Robertsonian translocation is a chromosomal structural abnormality involving fusion between two acrocentric chromosomes. It is one of the most common types of chromosomal translocations seen in humans.
Mechanism
- Occurs when the long arms (q arms) of two acrocentric chromosomes (chromosomes with centromeres near their ends) fuse at the centromere.
- The short arms (p arms) are usually lost during this process.

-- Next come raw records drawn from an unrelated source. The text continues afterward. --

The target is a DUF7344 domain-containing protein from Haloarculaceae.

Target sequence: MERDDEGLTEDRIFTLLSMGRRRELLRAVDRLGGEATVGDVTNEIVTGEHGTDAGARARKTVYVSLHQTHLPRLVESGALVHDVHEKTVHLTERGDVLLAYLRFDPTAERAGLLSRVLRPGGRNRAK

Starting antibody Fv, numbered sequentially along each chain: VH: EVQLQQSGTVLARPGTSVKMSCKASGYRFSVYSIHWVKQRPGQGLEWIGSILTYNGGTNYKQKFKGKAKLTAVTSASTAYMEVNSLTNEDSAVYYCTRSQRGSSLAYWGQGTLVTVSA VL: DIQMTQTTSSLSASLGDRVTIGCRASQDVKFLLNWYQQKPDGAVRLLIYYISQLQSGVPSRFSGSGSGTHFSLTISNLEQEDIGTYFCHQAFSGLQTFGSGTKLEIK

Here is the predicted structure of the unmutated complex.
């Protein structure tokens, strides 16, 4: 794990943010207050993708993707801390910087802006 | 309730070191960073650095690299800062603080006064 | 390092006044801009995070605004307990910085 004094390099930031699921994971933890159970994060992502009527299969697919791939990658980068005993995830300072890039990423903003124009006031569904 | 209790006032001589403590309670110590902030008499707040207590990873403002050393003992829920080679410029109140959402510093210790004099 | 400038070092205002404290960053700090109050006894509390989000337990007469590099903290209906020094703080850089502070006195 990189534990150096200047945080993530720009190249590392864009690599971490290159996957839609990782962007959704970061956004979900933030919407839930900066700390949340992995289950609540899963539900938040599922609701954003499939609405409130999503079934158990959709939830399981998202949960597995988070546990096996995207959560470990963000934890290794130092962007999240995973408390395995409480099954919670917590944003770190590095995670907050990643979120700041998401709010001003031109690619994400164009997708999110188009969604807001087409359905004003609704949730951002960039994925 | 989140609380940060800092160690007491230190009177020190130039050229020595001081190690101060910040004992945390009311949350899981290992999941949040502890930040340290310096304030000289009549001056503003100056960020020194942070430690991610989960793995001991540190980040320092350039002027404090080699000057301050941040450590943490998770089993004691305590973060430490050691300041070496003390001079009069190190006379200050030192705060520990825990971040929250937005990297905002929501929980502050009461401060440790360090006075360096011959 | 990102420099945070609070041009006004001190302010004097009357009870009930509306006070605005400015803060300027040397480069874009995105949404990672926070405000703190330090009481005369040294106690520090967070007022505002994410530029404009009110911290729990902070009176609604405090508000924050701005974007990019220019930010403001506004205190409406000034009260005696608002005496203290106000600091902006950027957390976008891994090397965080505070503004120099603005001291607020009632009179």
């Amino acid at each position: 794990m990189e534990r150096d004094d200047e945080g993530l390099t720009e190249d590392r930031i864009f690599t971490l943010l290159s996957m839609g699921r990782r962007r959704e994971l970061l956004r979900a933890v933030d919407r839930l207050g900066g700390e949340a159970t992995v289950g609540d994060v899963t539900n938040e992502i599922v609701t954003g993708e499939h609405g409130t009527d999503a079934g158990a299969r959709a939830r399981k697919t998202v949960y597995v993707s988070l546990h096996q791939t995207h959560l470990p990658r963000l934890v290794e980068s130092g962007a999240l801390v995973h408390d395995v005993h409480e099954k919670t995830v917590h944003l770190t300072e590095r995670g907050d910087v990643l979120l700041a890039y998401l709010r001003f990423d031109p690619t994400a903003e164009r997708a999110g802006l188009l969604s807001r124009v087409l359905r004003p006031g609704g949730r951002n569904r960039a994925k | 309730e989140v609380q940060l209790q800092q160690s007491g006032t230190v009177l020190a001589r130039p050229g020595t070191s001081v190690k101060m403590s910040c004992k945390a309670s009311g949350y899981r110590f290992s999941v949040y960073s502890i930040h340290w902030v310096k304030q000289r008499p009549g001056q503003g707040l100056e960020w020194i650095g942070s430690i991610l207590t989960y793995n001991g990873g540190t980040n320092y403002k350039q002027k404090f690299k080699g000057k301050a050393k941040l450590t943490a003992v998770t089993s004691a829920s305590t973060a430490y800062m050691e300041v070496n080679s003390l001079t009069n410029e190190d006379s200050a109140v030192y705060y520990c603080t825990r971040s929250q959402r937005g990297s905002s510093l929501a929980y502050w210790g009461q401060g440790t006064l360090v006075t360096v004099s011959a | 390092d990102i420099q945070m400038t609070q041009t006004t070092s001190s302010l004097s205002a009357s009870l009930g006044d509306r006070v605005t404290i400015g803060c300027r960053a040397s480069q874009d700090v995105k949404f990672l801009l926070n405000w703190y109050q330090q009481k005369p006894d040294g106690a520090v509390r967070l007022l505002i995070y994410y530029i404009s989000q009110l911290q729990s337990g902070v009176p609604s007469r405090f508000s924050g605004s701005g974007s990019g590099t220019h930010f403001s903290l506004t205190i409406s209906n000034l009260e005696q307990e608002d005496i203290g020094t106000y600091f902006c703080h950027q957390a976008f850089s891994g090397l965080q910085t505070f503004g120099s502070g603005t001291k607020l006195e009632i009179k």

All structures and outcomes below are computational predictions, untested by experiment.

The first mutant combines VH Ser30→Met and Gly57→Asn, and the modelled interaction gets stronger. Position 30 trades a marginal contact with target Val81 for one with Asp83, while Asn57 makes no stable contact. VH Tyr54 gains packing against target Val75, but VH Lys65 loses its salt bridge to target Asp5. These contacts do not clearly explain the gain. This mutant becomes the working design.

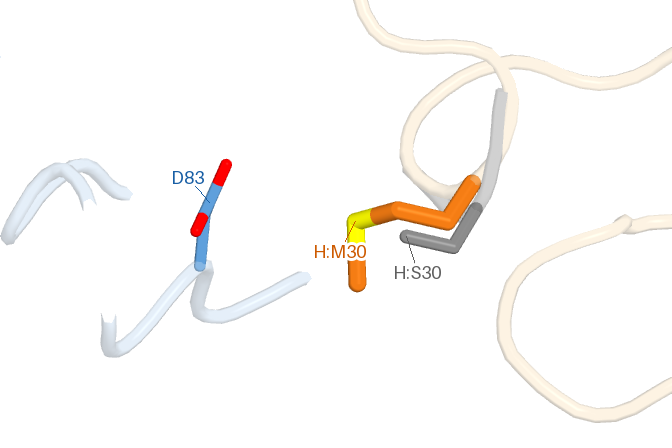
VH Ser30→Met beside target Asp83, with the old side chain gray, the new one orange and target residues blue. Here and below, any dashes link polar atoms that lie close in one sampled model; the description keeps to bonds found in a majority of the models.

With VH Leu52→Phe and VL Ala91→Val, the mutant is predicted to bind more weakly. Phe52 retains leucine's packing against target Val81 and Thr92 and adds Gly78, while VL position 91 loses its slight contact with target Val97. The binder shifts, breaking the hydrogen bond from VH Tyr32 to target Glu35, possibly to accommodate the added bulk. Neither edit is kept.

- The resulting chromosome has a single centromere and contains most of the essential genetic material.
Activity:
Chromosomes Commonly Involved
| Chromosome Pairs | Examples of Associated Conditions |
|---|---|
| 13, 14 | Patau syndrome (trisomy 13) |
| 14, 21 | Down syndrome (trisomy 21 due to translocation) |
| 15, 21 | Rare cases of Down syndrome |
| 21, 22 | Rare translocations |
Types
| Type | Genetic Material Change | Clinical Outcome |
|---|---|---|
| Balanced Translocation | No loss or gain of significant genetic material | Usually phenotypically normal |
| Unbalanced Translocation | Missing or extra genetic material | May lead to miscarriage, stillbirth, or chromosomal imbalance (e.g., Down or Patau syndrome) |
Clinical Relevance
- Balanced carriers are usually asymptomatic but have a risk of producing abnormal gametes.
- During meiosis, gametes may be normal or unbalanced, leading to trisomy or monosomy in offspring.
- Genetic counseling is crucial for carriers.